Born on this day in 1915, Taylor-Burroughs started what was then called the Ebony Museum of Negro History in the downstairs of her house with a group of other concerned citizens and her husband, Charles Burroughs. The museum, which is the oldest independently owned museum of black culture in the United States, was created to preserve, study and teach black history and art.
She was extremely qualified for the job as a longtime teacher, artist and public historian. Taylor-Burroughs, who died in 2010, described how she founded the museum and its early years in an interview with public historian John E. Fleming in 1999.
“We collected various things and when people heard what we were doing they had various things, and they brought them, and we cleared all of the furniture out of the first-floor parlor for the museum,” she said.
In the beginning, the small museum taught classes on how to teach black history, she said.
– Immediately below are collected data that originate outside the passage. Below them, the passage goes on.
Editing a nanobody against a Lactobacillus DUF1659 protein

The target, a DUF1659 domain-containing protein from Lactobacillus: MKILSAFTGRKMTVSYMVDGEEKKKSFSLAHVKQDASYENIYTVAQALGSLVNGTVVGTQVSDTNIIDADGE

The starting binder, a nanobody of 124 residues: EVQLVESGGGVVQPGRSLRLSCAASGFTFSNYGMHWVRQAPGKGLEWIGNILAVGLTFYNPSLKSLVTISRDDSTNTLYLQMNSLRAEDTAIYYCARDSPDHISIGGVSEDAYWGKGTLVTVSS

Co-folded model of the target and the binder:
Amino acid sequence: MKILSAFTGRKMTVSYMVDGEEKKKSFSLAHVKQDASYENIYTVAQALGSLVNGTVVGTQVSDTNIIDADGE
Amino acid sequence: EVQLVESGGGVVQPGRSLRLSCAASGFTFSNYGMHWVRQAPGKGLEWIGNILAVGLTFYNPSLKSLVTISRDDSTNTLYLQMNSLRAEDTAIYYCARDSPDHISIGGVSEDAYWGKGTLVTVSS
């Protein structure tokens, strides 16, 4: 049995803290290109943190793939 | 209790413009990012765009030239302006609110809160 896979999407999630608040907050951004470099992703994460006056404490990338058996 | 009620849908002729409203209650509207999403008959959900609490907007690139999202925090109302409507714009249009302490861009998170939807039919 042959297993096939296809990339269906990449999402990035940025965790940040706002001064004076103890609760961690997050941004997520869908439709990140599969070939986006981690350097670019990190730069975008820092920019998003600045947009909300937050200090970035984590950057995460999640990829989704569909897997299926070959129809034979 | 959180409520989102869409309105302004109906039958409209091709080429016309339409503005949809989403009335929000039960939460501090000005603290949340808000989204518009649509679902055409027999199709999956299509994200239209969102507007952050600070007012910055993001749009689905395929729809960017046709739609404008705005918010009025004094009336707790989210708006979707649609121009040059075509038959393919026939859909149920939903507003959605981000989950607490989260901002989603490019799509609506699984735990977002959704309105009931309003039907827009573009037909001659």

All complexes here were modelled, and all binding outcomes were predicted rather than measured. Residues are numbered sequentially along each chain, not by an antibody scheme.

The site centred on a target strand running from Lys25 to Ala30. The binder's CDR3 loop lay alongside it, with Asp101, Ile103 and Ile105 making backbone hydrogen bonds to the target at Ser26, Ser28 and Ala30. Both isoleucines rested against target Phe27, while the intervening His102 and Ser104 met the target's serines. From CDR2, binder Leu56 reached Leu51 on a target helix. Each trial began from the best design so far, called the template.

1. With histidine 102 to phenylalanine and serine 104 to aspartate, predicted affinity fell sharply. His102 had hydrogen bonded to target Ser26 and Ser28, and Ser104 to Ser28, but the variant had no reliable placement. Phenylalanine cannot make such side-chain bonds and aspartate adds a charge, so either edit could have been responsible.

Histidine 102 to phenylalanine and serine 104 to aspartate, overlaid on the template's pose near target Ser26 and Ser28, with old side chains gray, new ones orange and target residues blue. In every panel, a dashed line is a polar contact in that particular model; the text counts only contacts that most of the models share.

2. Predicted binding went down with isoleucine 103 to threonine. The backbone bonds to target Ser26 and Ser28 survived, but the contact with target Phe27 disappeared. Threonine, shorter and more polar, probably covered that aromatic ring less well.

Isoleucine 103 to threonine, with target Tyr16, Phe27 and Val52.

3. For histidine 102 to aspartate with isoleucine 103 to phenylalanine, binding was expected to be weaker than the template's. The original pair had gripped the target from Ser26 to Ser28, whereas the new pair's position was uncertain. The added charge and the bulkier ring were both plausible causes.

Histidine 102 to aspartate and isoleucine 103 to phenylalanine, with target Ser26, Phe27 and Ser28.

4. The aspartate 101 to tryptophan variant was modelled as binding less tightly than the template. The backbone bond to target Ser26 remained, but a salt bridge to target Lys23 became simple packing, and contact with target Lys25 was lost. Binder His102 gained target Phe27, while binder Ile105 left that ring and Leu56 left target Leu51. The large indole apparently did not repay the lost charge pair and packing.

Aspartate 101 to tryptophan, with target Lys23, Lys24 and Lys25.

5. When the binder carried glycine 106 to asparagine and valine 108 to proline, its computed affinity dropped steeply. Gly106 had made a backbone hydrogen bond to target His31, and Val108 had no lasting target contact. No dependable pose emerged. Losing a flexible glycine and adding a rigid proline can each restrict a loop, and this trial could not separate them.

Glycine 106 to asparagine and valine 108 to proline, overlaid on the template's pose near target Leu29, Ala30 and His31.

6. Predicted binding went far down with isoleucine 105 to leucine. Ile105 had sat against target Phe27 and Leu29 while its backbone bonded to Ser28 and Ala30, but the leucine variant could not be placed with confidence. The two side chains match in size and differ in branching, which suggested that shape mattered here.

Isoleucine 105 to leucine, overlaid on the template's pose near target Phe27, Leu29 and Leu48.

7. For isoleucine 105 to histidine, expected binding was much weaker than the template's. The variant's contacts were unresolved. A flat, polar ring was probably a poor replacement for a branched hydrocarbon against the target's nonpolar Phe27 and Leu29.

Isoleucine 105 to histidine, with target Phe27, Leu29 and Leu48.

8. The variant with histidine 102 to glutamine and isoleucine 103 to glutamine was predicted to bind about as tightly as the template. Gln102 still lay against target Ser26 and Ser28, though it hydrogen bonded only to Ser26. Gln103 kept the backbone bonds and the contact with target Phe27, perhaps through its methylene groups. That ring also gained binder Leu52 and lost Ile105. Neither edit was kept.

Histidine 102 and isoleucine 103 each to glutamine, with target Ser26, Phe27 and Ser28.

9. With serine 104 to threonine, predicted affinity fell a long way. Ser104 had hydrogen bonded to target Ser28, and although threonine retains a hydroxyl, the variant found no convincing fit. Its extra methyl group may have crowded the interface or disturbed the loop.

Students started visiting. By 1973, the museum needed more space and moved into its current digs within Washington Park. Today, it's a Smithsonian affiliate, and its collections include a significant collection of 19th and 20th century works by African-American artists, such as the Freedom Mural and historical artifacts like this quilt cover made in 1900, as well as an archives.
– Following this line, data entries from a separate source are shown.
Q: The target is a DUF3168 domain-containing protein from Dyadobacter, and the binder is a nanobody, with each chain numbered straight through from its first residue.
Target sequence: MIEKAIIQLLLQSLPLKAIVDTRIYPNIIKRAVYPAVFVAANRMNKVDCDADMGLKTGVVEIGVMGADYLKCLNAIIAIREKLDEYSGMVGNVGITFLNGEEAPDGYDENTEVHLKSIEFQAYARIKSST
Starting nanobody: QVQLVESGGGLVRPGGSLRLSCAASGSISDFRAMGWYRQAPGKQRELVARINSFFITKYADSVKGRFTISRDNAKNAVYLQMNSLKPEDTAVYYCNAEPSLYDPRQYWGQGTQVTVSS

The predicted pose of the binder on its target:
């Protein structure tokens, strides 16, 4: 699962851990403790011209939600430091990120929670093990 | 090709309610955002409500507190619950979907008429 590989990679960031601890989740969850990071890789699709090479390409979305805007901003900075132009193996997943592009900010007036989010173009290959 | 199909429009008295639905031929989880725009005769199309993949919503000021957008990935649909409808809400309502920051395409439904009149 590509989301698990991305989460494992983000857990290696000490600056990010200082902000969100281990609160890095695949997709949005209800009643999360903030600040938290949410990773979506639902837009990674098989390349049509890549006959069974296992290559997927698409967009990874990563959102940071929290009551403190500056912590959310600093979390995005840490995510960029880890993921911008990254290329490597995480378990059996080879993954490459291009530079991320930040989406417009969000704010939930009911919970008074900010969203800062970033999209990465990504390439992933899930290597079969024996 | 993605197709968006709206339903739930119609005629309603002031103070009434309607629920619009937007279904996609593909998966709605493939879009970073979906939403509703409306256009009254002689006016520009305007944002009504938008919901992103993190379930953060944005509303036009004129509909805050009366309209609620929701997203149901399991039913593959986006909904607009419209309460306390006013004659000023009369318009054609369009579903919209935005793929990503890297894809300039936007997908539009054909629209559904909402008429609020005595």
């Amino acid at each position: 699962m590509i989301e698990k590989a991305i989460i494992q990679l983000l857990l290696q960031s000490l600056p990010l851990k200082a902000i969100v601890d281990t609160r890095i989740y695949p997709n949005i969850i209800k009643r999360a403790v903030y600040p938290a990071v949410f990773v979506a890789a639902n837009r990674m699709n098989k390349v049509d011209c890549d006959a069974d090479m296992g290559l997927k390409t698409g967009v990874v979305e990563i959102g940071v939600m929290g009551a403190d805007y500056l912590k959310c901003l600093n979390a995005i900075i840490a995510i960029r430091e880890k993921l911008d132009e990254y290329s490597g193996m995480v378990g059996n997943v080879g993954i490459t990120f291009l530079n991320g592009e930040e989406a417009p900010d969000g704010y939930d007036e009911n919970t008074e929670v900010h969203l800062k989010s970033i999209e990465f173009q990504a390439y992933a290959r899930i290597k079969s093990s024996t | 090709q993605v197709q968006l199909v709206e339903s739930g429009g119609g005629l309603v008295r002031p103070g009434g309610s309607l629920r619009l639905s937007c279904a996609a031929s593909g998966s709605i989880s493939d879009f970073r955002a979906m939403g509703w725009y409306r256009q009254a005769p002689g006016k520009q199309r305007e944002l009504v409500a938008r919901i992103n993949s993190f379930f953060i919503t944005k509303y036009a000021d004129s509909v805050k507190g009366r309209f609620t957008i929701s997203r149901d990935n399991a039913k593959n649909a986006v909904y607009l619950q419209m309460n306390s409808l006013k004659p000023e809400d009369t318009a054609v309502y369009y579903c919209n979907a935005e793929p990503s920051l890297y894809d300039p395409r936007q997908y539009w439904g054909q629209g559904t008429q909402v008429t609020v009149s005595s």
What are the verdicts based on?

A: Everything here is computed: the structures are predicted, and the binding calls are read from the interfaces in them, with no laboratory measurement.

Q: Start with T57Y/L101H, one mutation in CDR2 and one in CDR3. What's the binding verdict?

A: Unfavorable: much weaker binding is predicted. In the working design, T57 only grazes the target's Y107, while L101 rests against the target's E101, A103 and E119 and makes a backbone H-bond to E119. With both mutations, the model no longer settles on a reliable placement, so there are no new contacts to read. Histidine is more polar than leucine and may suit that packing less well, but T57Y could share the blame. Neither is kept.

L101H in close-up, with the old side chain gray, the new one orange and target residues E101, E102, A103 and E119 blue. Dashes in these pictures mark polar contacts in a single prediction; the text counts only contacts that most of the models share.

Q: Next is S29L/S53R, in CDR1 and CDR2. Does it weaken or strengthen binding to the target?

Its name also changed. Taylor-Burroughs said that the word “Ebony” was removed from the name partly because it was the name of Ebony Magazine, which was headquartered nearby. In time, it took on the name DuSable after Jean Baptiste Point DuSable, who was Chicago’s first non-indigenous settler according to the Encyclopedia of Chicago. DuSable was an Afro-French fur trader, the encyclopedia writes.
“The DuSable quickly became a resource for teaching African American history and culture and a focal point in Chicago for black social activism,” writes the encyclopedia, “particularly because of limited cultural resources then available to Chicago's large black population. Through the years, the museum has served as nerve center for political fundraisers, community festivals, and social and civic events serving the black community.”
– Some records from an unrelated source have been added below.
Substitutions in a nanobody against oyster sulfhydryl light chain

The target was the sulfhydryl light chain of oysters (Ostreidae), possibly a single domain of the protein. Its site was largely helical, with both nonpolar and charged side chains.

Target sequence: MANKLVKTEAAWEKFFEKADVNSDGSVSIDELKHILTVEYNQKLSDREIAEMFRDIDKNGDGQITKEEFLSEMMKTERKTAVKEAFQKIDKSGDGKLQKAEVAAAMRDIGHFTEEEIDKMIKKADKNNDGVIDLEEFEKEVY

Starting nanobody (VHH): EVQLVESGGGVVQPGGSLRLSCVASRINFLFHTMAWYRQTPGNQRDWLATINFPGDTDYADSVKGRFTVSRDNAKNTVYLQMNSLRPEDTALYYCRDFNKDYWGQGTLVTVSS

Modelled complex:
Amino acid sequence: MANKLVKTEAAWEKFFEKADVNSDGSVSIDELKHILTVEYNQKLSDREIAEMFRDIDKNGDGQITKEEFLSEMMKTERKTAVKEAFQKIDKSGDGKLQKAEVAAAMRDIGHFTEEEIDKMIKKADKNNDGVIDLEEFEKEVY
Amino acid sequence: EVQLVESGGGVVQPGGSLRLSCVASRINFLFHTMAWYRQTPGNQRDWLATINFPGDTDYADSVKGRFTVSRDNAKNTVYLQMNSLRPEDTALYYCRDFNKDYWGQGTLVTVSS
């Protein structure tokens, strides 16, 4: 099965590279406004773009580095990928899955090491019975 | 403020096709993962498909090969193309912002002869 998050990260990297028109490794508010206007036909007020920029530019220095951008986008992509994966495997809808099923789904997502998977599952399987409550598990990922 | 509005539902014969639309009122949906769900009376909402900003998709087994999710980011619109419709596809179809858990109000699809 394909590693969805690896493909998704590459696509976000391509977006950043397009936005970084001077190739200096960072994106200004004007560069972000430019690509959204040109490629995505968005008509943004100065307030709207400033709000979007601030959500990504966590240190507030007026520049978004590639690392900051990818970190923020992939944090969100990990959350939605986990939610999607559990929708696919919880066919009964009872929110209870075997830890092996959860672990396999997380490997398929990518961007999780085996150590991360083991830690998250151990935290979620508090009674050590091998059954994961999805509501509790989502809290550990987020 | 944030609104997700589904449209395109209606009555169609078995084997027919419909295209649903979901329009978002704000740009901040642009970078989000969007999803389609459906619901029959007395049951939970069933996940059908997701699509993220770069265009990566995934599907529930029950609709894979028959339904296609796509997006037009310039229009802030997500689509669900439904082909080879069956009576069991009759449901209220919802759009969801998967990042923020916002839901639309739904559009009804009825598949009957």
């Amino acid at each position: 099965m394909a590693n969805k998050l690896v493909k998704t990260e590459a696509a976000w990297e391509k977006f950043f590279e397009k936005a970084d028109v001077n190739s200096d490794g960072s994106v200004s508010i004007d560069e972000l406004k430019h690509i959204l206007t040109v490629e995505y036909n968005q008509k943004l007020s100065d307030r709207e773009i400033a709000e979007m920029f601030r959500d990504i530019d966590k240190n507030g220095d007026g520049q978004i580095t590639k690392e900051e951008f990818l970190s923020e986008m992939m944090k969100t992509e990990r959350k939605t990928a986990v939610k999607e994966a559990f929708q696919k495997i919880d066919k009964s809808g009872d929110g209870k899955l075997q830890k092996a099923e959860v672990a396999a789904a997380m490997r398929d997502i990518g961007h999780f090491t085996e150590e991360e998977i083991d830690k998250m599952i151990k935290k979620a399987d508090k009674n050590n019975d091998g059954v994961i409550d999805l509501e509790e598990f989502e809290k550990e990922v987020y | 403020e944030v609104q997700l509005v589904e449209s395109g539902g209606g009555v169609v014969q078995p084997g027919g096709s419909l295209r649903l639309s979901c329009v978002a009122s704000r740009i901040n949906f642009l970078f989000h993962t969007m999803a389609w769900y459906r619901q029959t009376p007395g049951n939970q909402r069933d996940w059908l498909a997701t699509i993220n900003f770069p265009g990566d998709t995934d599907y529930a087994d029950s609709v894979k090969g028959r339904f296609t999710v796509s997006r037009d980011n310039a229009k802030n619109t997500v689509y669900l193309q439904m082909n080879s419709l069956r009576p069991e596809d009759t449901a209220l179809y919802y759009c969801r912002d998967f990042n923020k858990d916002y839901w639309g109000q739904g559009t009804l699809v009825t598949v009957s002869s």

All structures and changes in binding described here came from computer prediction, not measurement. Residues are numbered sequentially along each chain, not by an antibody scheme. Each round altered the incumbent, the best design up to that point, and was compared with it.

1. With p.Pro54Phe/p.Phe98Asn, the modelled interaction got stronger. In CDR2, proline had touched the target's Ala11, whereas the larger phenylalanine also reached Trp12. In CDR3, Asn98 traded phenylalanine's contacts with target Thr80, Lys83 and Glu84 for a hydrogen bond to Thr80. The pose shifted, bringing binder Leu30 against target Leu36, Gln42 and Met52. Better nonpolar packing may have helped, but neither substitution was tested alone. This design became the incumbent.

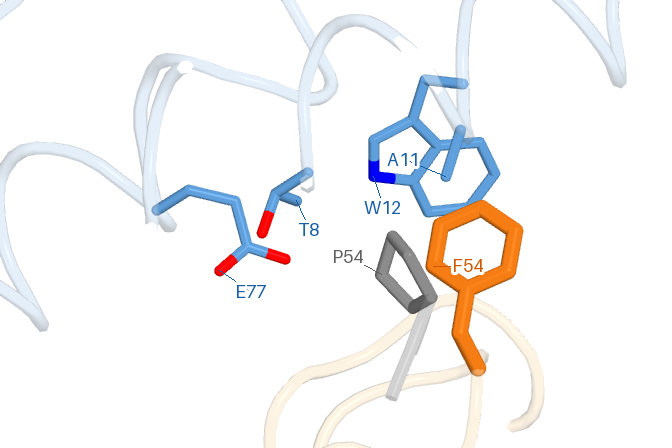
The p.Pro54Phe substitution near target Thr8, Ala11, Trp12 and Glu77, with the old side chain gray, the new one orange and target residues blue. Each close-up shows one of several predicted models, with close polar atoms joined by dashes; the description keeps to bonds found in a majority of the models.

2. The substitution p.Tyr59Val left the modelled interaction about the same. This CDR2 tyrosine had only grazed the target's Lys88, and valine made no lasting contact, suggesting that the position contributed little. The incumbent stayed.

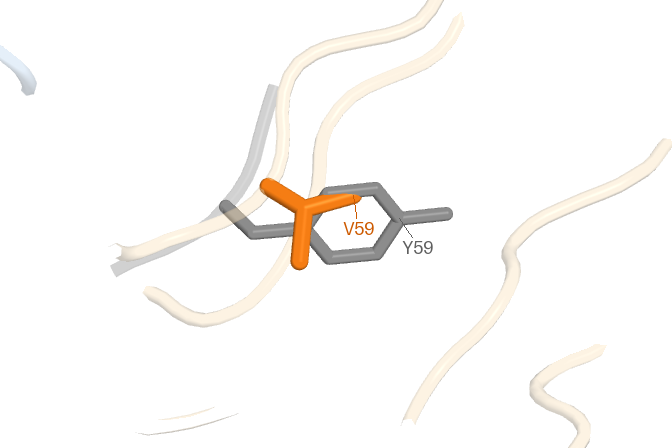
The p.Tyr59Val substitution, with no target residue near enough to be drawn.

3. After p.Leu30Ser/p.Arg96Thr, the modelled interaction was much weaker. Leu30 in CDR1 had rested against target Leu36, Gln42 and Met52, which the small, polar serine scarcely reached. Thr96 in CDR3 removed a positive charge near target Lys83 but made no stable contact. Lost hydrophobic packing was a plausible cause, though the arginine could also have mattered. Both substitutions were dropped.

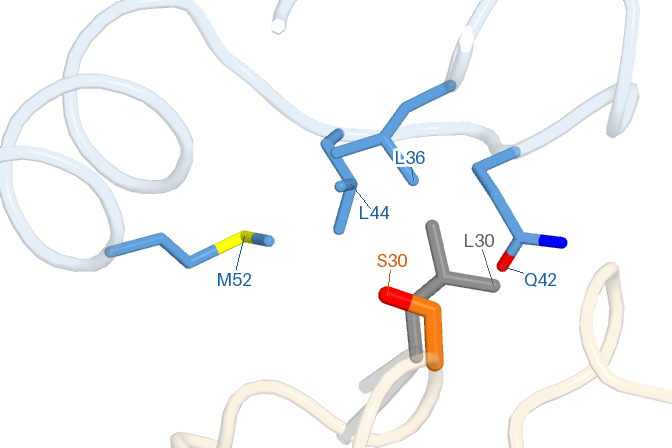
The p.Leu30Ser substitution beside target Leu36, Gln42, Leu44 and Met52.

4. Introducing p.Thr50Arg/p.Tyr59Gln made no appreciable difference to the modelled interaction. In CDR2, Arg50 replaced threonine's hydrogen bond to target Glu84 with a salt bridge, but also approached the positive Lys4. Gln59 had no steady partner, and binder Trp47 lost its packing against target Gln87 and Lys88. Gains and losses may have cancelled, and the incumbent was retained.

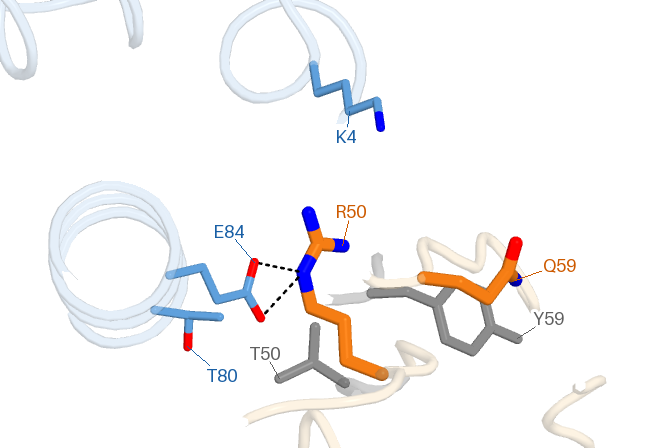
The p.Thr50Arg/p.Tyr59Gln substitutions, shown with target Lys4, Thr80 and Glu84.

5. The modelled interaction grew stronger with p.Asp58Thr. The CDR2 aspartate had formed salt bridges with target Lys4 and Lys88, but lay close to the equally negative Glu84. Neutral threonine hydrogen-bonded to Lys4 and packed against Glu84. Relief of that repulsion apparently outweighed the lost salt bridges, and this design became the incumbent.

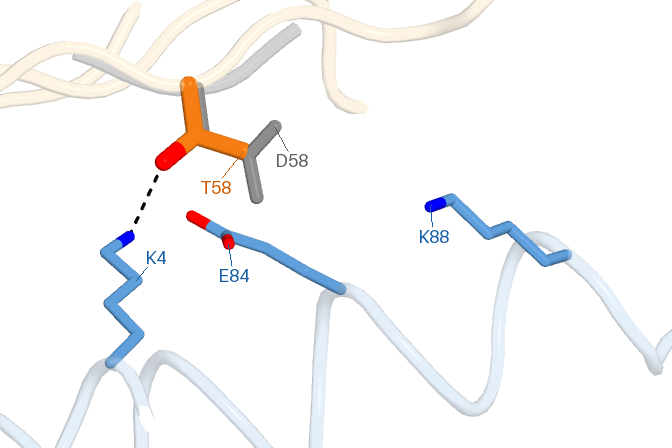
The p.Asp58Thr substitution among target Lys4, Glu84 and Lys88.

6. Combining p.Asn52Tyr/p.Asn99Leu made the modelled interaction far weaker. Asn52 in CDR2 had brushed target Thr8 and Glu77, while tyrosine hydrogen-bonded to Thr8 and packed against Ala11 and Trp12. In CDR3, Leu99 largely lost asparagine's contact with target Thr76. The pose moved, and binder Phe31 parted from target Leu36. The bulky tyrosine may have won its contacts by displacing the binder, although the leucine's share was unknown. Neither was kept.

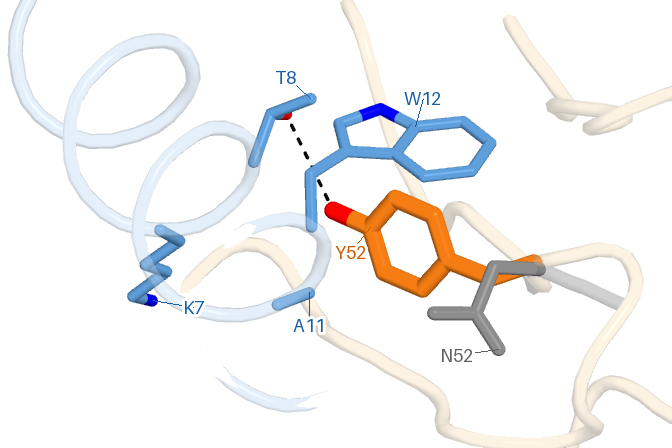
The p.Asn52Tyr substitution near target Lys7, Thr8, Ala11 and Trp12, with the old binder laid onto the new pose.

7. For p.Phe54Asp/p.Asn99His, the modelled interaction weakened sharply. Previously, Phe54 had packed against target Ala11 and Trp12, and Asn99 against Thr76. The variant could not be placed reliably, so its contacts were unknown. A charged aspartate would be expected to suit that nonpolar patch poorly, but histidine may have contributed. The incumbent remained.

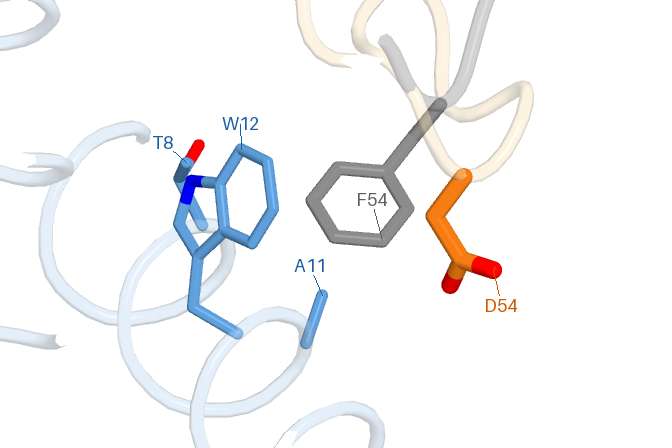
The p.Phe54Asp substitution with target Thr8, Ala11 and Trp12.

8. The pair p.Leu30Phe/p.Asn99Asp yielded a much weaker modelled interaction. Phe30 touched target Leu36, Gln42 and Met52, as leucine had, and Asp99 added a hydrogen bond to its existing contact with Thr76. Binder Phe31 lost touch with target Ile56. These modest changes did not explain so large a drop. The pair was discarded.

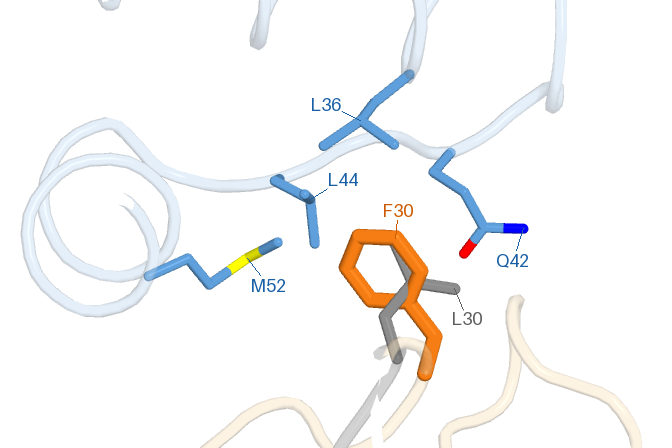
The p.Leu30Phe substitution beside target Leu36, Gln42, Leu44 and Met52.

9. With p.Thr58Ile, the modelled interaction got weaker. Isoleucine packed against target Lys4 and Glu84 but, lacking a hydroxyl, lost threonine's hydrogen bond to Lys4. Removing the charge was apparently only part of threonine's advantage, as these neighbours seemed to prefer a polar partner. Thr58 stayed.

The Ebony Museum was one of a number of “neighbourhood museums” dealing with black history that were founded in the United States in the 1960s, writes historian Andrea A. Burns.
“While battling often adverse conditions, the leaders of these institutions elevated the recognition of black history and culture, provided space for community gatherings, and attempted to develop a strong sense of identity and self-affirmation among African-American audiences,” she writes.
“We weren’t started by anybody downtown; we were started by ordinary folks,” Taylor-Burroughs said about the DuSable.